Afinal, tem muito de crueldade em se alimentar esperanças de fama em corações despreparados. Mais cruel ainda é quando essas pessoas alcançam certa popularidade, porque quando ela acaba – e ela sempre acaba rápido – a diversão aumenta exponencialmente. Acompanhar um ex-BBB em sua maratona de humilhações e tiros n’água é um jeito moderno e menos sangrento de jogar escravos aos leões. À salvo do outro lado da telinha do computador, o “fã” vibra e clama por sangue. Eu não faço parte dessa torcida e quando acompanho o mundo de fofocas é na esperança de ver comportamentos surreais, cenas nonsense, bagunça, qualquer coisa que me faça rir ou que gere coisas sensacionais como o blog Ego Estagiário.

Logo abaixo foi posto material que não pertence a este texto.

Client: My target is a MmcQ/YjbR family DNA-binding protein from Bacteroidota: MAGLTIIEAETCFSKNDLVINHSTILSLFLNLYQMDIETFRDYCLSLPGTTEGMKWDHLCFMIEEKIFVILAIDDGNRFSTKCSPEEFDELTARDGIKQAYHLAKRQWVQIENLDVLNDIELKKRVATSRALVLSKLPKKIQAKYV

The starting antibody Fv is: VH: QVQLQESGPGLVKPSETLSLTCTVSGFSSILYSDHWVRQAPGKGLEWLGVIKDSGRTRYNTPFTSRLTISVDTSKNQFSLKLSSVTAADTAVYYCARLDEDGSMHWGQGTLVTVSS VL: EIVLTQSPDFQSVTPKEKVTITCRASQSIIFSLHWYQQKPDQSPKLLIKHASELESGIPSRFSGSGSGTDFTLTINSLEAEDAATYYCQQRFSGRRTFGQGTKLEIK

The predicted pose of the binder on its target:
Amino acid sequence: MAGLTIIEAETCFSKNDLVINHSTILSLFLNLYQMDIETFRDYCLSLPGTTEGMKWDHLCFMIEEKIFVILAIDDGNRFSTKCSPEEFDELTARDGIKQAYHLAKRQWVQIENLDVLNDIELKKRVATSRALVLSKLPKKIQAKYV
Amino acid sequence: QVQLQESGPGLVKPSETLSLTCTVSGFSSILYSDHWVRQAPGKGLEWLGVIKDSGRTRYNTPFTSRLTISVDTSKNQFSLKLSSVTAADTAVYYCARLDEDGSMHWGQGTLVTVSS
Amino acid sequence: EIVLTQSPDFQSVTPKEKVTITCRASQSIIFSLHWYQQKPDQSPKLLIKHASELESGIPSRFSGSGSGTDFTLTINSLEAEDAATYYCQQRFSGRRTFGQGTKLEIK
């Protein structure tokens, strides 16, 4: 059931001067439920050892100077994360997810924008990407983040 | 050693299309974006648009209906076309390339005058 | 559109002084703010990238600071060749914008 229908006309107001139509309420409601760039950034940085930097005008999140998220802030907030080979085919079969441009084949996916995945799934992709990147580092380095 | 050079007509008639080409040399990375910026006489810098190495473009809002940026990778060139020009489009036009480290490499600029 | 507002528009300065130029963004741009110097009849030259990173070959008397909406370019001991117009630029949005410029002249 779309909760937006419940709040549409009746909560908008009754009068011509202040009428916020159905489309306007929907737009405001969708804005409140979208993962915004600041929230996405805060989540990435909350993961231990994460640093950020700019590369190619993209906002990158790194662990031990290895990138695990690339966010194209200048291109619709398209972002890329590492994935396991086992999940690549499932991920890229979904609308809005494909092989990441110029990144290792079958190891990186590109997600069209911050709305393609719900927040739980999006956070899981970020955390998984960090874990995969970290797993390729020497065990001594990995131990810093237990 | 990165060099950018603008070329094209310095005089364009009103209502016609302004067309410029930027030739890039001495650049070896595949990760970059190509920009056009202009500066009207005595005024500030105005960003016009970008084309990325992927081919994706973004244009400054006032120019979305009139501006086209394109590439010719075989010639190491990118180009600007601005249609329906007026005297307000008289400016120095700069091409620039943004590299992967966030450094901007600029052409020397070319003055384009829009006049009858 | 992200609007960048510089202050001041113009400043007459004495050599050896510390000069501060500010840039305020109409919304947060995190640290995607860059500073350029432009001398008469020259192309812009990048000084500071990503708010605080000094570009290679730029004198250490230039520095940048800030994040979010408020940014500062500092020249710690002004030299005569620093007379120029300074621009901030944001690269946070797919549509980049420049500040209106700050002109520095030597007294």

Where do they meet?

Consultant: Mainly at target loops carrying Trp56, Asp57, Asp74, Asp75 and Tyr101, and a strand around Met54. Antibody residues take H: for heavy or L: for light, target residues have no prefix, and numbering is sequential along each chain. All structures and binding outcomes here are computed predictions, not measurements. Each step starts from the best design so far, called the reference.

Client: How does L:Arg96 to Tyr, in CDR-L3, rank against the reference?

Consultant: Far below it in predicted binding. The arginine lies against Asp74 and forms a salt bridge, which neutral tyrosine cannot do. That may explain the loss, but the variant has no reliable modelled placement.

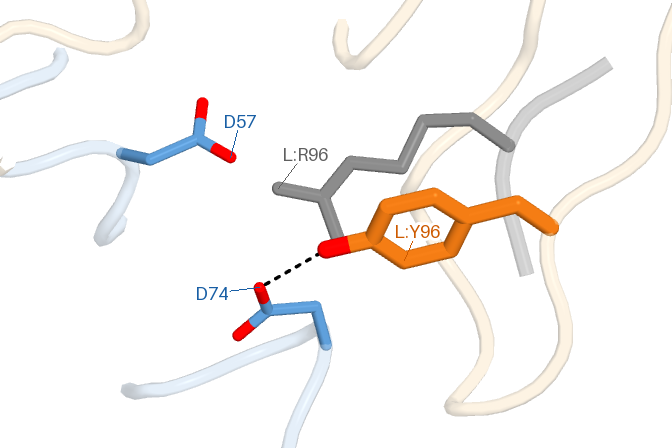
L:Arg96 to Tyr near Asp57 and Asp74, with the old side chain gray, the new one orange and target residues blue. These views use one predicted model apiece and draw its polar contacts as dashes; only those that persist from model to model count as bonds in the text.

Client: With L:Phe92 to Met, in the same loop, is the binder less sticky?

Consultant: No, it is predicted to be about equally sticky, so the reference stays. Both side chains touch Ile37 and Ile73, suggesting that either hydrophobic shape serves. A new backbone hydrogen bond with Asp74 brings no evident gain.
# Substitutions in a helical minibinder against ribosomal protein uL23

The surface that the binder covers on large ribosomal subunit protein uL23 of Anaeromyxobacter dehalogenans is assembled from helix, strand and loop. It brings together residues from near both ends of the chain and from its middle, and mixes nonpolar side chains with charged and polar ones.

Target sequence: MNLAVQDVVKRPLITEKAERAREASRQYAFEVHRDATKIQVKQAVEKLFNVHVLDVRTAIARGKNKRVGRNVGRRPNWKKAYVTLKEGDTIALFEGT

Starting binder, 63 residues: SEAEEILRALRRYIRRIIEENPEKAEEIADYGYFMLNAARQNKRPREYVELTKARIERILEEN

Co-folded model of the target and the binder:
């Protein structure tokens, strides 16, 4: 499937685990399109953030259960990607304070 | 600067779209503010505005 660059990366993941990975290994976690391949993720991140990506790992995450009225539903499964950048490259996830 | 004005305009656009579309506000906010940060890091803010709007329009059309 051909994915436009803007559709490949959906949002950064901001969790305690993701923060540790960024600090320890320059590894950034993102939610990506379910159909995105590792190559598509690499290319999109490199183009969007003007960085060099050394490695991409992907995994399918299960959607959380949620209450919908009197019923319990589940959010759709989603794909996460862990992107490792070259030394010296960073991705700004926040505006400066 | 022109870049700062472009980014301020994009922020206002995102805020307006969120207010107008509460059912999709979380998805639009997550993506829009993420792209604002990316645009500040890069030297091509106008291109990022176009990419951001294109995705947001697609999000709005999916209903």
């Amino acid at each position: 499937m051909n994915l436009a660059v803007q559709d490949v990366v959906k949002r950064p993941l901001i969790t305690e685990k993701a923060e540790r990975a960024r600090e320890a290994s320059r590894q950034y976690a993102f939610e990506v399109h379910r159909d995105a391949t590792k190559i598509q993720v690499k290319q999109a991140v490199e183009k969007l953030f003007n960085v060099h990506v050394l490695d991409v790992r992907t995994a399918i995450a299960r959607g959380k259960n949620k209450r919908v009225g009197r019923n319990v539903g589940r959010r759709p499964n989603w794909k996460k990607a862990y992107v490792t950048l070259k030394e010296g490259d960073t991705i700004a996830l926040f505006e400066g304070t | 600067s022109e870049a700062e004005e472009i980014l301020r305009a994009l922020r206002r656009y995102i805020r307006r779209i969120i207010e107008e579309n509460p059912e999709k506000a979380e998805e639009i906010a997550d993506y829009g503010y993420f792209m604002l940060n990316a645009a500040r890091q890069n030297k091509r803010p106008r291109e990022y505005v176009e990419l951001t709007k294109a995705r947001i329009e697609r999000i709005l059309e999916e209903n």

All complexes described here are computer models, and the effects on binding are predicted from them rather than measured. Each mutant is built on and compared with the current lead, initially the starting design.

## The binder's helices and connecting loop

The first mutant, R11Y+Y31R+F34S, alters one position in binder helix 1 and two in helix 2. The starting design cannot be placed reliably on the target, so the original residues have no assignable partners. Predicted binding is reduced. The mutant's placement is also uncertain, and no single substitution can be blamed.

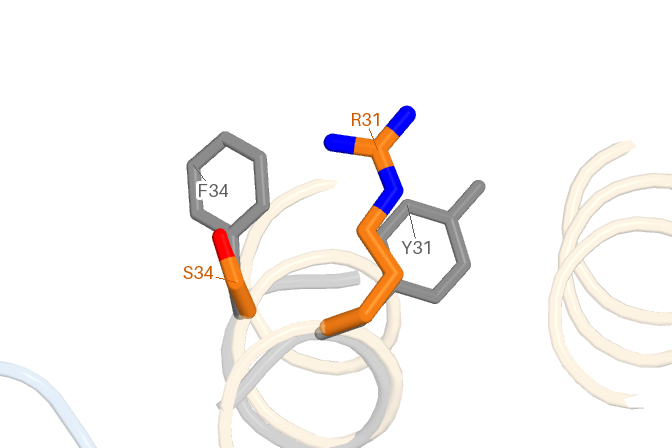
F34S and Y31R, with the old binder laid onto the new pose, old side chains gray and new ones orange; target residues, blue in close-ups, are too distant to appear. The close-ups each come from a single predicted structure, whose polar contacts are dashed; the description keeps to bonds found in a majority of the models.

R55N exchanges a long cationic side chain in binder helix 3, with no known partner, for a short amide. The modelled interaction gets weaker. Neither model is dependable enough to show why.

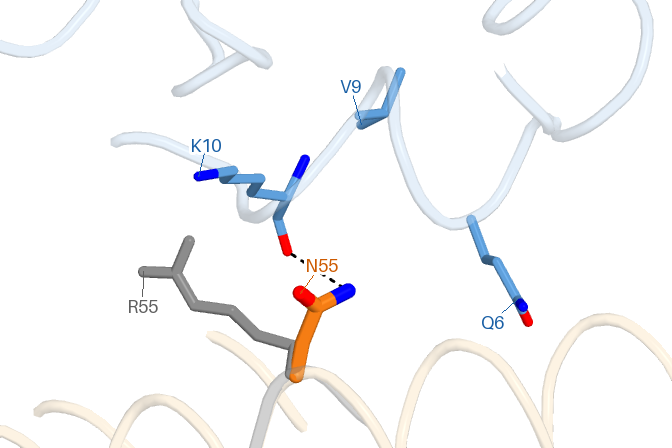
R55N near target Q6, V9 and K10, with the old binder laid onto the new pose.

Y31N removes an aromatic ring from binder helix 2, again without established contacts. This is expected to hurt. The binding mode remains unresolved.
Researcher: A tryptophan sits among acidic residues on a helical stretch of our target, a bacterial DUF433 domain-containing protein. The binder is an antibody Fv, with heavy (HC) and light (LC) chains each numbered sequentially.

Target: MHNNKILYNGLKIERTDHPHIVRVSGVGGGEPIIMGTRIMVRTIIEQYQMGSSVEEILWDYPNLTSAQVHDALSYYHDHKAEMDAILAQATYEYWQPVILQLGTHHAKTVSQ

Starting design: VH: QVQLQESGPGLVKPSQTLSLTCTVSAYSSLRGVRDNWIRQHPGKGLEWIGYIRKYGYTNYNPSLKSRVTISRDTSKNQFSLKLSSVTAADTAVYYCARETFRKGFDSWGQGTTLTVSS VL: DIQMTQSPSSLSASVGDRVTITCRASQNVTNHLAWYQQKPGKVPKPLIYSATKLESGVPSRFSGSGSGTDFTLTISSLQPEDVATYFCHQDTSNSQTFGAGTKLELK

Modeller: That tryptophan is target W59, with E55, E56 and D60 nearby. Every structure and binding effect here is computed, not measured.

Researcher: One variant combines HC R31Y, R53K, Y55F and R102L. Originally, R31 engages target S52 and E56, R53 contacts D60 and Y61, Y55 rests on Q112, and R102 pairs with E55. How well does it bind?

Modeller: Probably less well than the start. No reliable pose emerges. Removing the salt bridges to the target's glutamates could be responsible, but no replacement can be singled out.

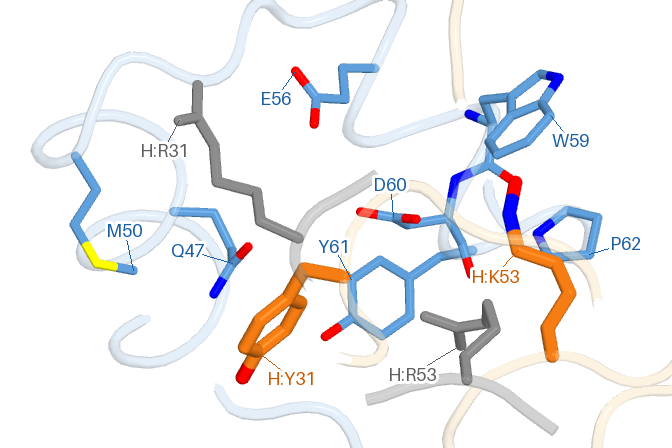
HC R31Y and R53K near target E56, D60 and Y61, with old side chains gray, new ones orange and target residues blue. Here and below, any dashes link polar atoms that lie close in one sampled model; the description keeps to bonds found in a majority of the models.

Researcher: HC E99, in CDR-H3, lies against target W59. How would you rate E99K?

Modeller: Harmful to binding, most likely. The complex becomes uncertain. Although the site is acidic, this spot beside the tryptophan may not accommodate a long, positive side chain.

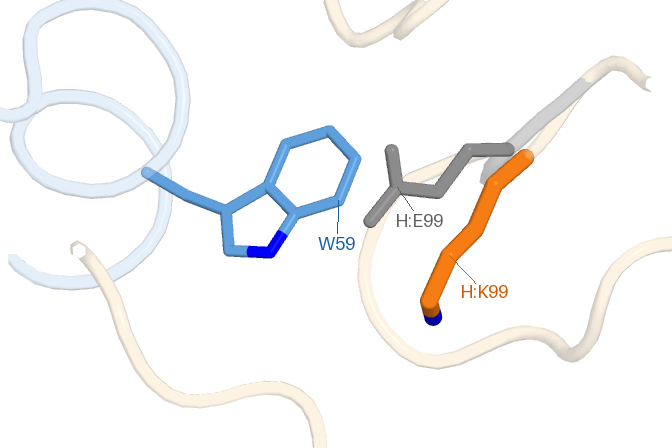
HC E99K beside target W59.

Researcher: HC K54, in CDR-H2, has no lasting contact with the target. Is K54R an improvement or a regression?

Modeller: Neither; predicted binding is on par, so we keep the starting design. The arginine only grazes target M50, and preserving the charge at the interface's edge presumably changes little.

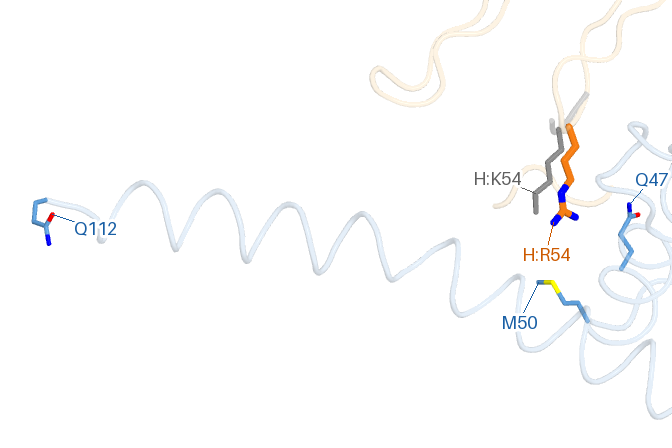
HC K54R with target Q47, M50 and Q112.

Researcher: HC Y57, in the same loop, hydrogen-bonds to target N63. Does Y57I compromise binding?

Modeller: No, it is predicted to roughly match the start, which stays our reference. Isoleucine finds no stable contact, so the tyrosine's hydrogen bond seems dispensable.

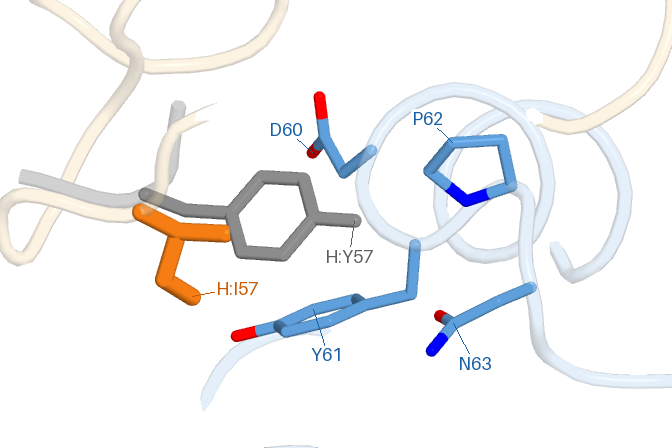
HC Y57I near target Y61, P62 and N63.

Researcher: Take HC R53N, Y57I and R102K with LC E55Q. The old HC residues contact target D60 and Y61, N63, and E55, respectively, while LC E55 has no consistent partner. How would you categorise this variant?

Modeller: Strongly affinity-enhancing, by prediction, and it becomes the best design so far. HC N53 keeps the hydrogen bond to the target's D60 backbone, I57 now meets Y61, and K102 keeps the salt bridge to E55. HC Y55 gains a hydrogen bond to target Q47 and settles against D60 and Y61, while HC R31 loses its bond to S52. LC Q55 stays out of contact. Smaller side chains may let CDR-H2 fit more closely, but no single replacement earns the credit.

A humanidade é uma coisa complexa e fascinante e se existem pessoas que desejam a morte das outras em caixas de comentários também é verdade que nos deparamos com outras que fazem strip-tease ao som de Kátia Cega ou fazem jornalismo denúncia sobre drogas usando batata baroa no lugar de crack (caso do impagável professor Germano Borges, da tranquila e capixaba Guarapari). Ou ainda como Roberto Leal que fingiu tão bem que estava sob efeito de LSD no programa português Último a Sair que muita gente acreditou. Exatamente como um tio que mesmo após ter se curado do alcoolismo continuava fingindo estar bêbado nas festas familiares. Era assim que todos o conheciam e, curiosamente, o amavam.